Aunque estaba consciente que lo que ocurriera allí no era problema mío, las noches siguientes volví solo a realizar el encargo y empecé a observar cuidadosamente todo lo que ocurría en el misterioso apartamento.
Ayer me llamó mi amigo para comunicarme que su ausencia se extendería por una semana más y se excusó por "las molestias" que esto nos causaría. Le contesté que disfrutaba con su encargo y aproveche para contarle que acudía por las noches tratando de descubrir a qué se dedicaban los sospechosos vecinos del frente.

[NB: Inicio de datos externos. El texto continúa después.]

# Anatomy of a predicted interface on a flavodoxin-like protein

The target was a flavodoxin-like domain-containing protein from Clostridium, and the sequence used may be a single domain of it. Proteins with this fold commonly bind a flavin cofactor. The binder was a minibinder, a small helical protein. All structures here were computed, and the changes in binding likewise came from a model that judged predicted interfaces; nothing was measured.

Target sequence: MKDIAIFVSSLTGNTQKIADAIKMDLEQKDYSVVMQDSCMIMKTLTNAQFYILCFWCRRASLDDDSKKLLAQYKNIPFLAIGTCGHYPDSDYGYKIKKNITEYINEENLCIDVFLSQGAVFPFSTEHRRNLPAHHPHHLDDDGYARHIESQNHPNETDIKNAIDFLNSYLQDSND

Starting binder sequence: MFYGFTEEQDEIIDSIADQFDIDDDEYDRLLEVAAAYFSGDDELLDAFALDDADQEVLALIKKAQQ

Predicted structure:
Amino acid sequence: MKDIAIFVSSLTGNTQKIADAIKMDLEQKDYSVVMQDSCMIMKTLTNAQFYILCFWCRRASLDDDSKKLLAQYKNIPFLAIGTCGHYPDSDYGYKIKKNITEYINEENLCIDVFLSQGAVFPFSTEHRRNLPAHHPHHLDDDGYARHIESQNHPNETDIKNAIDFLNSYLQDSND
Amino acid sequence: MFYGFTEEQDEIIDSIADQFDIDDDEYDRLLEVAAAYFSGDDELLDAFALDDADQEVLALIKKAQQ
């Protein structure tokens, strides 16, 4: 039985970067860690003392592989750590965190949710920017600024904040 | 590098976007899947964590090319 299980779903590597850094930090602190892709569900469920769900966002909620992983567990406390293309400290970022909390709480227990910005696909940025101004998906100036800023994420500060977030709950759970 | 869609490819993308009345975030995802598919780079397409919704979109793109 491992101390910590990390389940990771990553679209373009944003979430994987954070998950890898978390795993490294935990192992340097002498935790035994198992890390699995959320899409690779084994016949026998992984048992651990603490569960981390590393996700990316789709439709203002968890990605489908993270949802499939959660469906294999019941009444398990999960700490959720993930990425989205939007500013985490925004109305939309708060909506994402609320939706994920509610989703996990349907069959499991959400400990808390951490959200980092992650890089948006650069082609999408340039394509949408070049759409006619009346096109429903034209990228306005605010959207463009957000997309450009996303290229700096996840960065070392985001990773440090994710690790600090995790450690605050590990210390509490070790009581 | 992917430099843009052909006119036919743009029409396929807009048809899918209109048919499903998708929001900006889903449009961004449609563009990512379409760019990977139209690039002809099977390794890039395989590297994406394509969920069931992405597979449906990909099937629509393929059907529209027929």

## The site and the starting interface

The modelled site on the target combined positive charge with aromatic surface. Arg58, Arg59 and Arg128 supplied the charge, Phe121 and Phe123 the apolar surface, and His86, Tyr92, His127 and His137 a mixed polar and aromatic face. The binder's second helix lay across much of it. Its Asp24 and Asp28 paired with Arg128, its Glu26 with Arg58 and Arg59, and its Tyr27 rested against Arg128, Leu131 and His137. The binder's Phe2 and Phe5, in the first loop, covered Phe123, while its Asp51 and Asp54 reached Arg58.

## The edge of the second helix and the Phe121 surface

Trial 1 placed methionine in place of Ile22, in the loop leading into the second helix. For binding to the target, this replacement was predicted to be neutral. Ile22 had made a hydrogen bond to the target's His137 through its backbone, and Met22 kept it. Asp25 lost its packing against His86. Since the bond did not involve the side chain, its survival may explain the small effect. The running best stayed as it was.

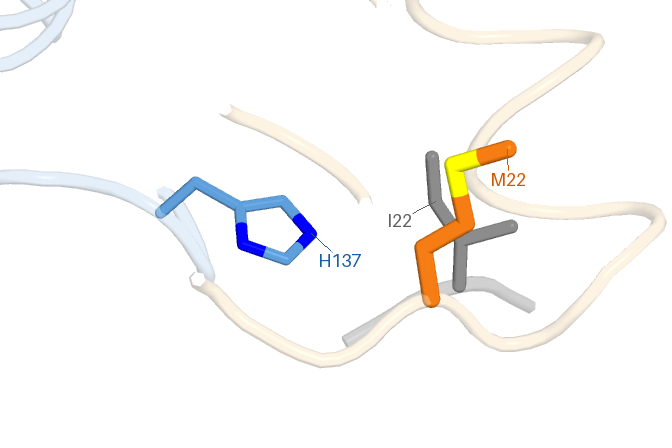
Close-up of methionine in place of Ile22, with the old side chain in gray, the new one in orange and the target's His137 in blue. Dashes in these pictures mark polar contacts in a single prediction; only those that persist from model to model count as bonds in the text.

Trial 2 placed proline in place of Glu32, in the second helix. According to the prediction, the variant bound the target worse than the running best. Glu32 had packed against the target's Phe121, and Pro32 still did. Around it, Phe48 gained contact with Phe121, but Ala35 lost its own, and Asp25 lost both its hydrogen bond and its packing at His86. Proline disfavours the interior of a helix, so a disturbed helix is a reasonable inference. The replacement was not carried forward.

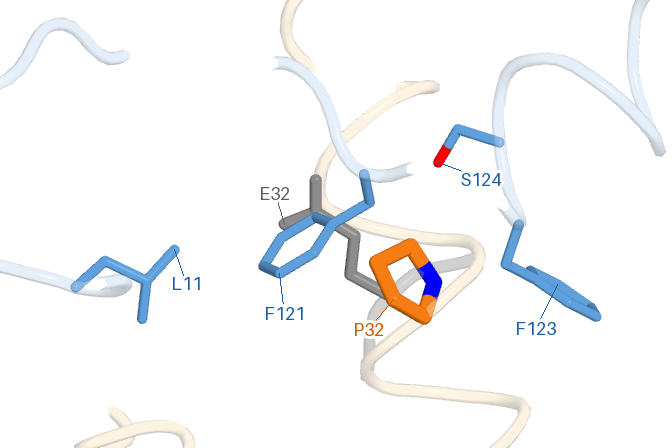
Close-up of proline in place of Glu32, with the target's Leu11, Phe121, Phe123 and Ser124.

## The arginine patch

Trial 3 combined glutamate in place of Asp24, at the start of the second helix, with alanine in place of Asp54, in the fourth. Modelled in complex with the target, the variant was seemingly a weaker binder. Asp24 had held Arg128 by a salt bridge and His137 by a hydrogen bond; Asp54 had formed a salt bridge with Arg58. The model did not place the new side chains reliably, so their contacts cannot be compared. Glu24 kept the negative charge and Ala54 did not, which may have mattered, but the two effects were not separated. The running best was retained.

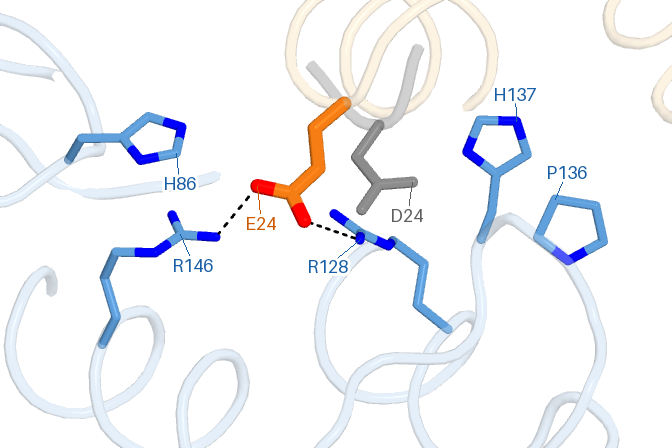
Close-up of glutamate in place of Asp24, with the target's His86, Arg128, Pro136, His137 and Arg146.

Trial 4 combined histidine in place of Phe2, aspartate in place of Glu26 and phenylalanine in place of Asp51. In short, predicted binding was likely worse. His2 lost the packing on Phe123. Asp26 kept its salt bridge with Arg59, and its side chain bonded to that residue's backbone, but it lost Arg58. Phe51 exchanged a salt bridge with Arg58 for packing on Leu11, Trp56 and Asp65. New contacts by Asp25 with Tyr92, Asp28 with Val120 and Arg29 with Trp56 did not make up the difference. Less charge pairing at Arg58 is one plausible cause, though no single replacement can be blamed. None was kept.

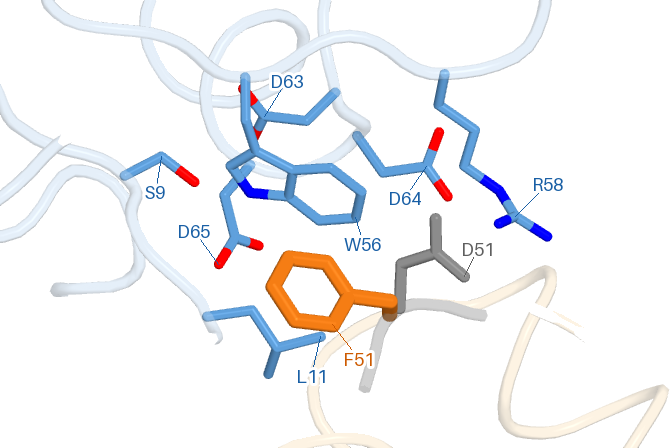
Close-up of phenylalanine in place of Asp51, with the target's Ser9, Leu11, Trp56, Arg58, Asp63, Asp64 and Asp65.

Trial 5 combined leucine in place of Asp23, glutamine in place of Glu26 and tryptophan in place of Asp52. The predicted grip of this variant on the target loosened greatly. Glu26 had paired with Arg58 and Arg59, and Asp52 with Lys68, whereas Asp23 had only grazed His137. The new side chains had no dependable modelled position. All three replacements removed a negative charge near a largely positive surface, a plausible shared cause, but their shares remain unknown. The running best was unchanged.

Aunque rió de buena gana con mi “investigación”, me sugirió: "no te metas con esa gente, que son muy peligrosos. Los conozco bien" Y colgó.

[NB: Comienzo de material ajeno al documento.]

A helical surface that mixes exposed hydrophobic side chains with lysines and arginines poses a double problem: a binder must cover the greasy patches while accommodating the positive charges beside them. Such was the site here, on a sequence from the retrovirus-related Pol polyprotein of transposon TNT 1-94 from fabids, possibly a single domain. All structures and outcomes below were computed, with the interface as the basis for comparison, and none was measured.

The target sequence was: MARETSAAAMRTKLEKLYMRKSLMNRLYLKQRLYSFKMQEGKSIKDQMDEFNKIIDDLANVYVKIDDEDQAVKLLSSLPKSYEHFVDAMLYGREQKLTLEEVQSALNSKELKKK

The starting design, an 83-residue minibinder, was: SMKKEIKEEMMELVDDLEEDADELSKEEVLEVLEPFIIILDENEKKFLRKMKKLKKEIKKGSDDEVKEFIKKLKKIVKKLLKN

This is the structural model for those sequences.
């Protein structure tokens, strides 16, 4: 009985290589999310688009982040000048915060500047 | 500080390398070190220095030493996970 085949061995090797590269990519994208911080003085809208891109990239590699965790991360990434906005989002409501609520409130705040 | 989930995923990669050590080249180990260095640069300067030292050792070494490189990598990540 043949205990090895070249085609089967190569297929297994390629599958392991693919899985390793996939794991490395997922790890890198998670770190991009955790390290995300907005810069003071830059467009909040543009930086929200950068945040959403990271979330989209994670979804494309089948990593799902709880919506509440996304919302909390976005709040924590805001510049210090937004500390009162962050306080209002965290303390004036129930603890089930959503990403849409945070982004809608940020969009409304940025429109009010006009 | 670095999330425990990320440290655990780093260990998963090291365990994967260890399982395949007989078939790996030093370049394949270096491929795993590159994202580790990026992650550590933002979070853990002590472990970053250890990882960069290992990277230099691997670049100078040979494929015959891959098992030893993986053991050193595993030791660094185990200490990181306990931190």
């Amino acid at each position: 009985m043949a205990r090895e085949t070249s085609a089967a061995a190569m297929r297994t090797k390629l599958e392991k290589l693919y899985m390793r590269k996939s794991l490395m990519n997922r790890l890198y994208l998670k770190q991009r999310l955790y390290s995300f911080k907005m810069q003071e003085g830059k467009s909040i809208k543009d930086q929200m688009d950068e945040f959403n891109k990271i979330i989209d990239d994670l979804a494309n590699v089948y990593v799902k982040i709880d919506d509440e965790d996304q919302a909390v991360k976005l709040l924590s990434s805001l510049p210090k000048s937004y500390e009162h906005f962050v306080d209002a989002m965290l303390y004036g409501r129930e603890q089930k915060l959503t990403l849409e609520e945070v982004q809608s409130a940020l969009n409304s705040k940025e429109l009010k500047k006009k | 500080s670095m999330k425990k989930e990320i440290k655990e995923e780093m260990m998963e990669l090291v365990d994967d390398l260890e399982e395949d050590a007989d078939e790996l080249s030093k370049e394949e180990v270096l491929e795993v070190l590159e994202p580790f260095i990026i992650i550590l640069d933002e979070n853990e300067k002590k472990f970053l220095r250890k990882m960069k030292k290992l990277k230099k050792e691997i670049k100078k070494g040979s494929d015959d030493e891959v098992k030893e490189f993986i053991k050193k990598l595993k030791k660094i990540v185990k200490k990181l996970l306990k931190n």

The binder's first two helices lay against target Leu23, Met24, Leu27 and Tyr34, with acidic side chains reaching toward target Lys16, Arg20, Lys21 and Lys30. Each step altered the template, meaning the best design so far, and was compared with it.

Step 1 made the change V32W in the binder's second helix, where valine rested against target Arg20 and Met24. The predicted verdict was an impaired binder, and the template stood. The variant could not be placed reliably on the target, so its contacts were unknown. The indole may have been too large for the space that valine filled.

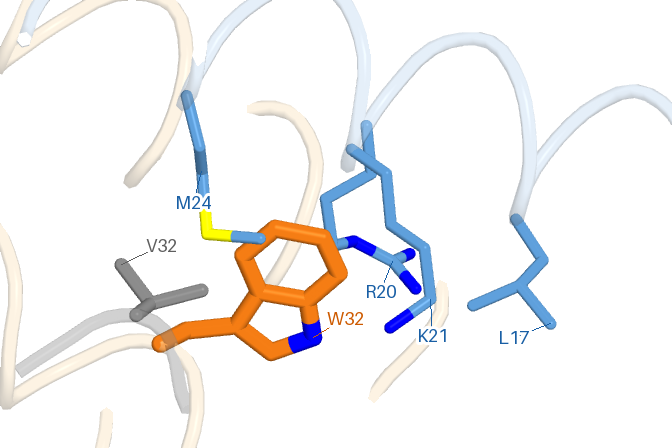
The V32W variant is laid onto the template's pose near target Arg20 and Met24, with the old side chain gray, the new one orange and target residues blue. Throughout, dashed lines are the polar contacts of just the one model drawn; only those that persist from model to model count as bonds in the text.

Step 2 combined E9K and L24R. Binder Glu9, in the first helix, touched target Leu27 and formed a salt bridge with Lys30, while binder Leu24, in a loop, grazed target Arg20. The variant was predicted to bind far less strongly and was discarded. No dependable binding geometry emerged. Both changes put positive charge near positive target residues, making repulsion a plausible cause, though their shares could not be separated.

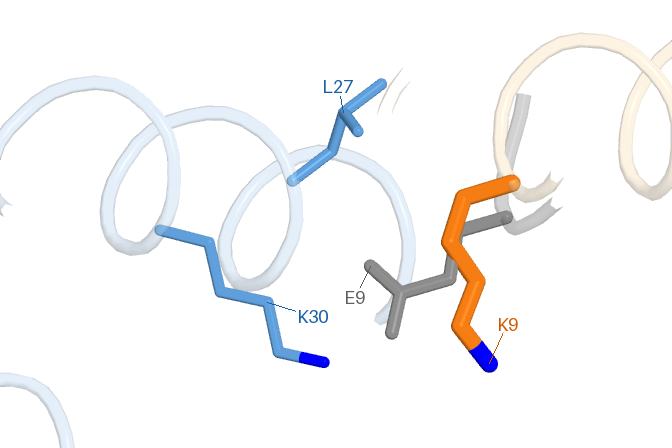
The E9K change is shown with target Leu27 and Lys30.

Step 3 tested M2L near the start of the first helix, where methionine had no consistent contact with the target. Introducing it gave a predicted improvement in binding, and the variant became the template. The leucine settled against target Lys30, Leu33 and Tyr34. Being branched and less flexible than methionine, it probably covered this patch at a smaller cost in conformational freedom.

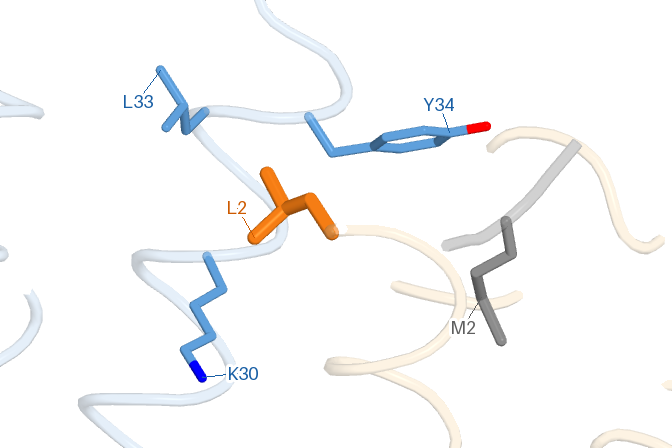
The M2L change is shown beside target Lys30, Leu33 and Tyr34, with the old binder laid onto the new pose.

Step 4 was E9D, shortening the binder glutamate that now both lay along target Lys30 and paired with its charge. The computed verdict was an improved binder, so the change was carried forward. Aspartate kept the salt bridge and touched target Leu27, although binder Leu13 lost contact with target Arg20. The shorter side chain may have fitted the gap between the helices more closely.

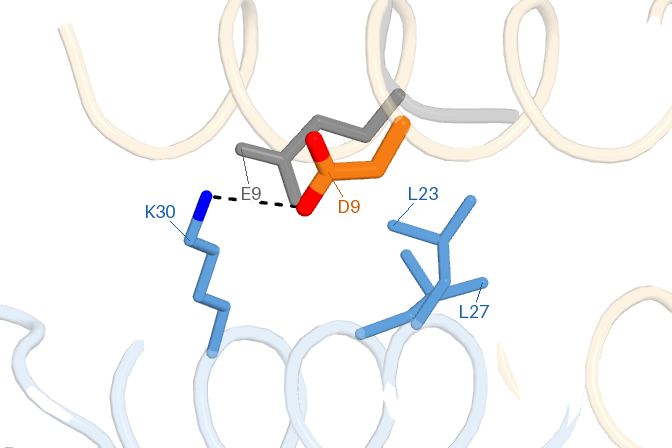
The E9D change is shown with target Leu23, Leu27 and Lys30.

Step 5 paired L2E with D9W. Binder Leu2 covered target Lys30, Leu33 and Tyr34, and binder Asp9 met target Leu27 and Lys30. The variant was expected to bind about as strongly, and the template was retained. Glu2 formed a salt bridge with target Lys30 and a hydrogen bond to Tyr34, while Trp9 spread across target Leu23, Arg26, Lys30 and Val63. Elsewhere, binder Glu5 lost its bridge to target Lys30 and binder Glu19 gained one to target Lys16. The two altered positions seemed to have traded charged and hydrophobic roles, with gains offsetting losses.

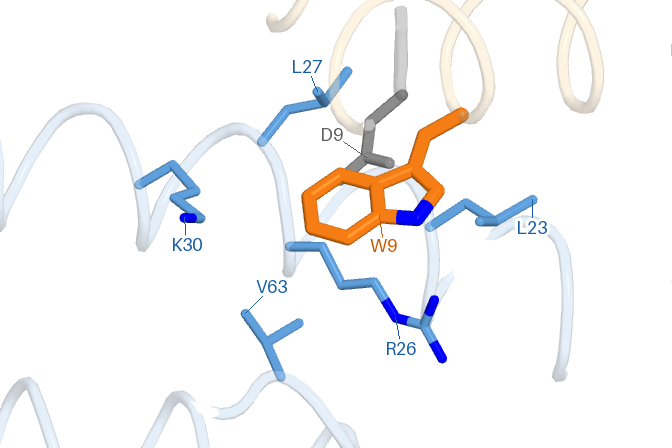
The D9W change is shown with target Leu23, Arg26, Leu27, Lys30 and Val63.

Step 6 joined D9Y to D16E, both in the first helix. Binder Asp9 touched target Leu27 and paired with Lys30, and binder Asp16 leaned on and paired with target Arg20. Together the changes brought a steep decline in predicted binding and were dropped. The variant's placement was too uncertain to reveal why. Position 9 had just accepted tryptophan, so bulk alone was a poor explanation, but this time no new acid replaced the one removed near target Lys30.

Yo seguí observando lo que sucedía cada noche, inclusive sin comentarle nada a Susana, pues hasta que no llegara a mis conclusiones no quería preocuparla y mucho menos involucrarla.
Una noche vi la silueta de un hombre que cruzaba con un hacha en sus manos y minutos más tarde un grito de horror llegó hasta mis oídos. Después todo volvió a la calma. Estaba seguro que había ocurrido una desgracia y que debía hacer algo para cerciorarme qué pasaba.
Por eso, al día siguiente, subí hasta la puerta del apartamento y armándome de valor, toqué dos veces. Un silencio profundo reinaba en aquel sucio vestíbulo y me sentía tan inseguro que temí que alguien, de repente, me agrediera.
Un minuto después, la puerta se abrió ligeramente dejando ver a un hombre corpulento vestido con un jean y una franela descolorida. Observé que le faltaban algunos dientes, que tenía una incipiente barba y la cabeza afeitada. Me miró con extrañeza mientras me soltó un “¡Dígame!” que me estremeció. A su espalda, sobre una mesita larga, pude ver tres cráneos.
La impresión fue tan fuerte que no supe qué decir; sólo articulé un tímido “Perdón. Me equivoqué” Di la espalda y salí disparado. Bajé la escalera y en segundos estaba de nuevo en la calle, no sin dejar de mirar hacia atrás para cerciorarme si el calvo fornido me perseguía. Volví a casa y nada comenté.
Al día siguiente llegó mi amigo. Después de saludarlo, le conté con detalle lo que había observado: las luces de las velas, los extraños movimientos, el hombre del hacha y el grito de terror. También le dije que fui hasta su misma puerta, toqué y vi unos cráneos detrás del extraño personaje con quien hablé.
Mi amigo escuchó con interés y a medida que le contaba su rostro se fue transformando en una mueca; se paró de improviso y me ordenó:
-Espérame aquí. Voy a buscar algo en la cocina. -Y se retiró.
Como pasaron unos minutos y no regresaba, decidí ir a investigar porqué se tardaba tanto. Entonces me acerqué y con asombro lo vi de espaldas sacando una filosa hacha de la despensa.
Igual que el día anterior, no lo pensé dos veces: Salí discretamente, emprendí la huida y regresé presuroso a mi casa. Susana me preguntó qué me pasaba y sólo atiné a decirle:
-No te preocupes. Vamos a hacer las maletas para tomarnos un merecido descanso de unos días en la casa de la playa.
Y así lo hicimos.
Allí, sentado en la terraza frente al mar, le conté con detalle a mi mujer todo lo que observé por las ventanas del oscuro apartamento mientras ella me observaba con un gesto de preocupación.
Tengo la esperanza que lleguemos a una conclusión de quiénes son en realidad los que habitan aquel fatídico lugar y quizás, con un poco de intuición e inteligencia hasta logre entender por qué Miguelin, mi amigo casi hermano, se disgustó tanto cuando le conté los hechos, qué relación tiene con esa gente y con qué intención buscó el hacha en su cocina mientras yo, desprevenido y confiado, esperaba su consejo sentado en una mecedora de su balcón.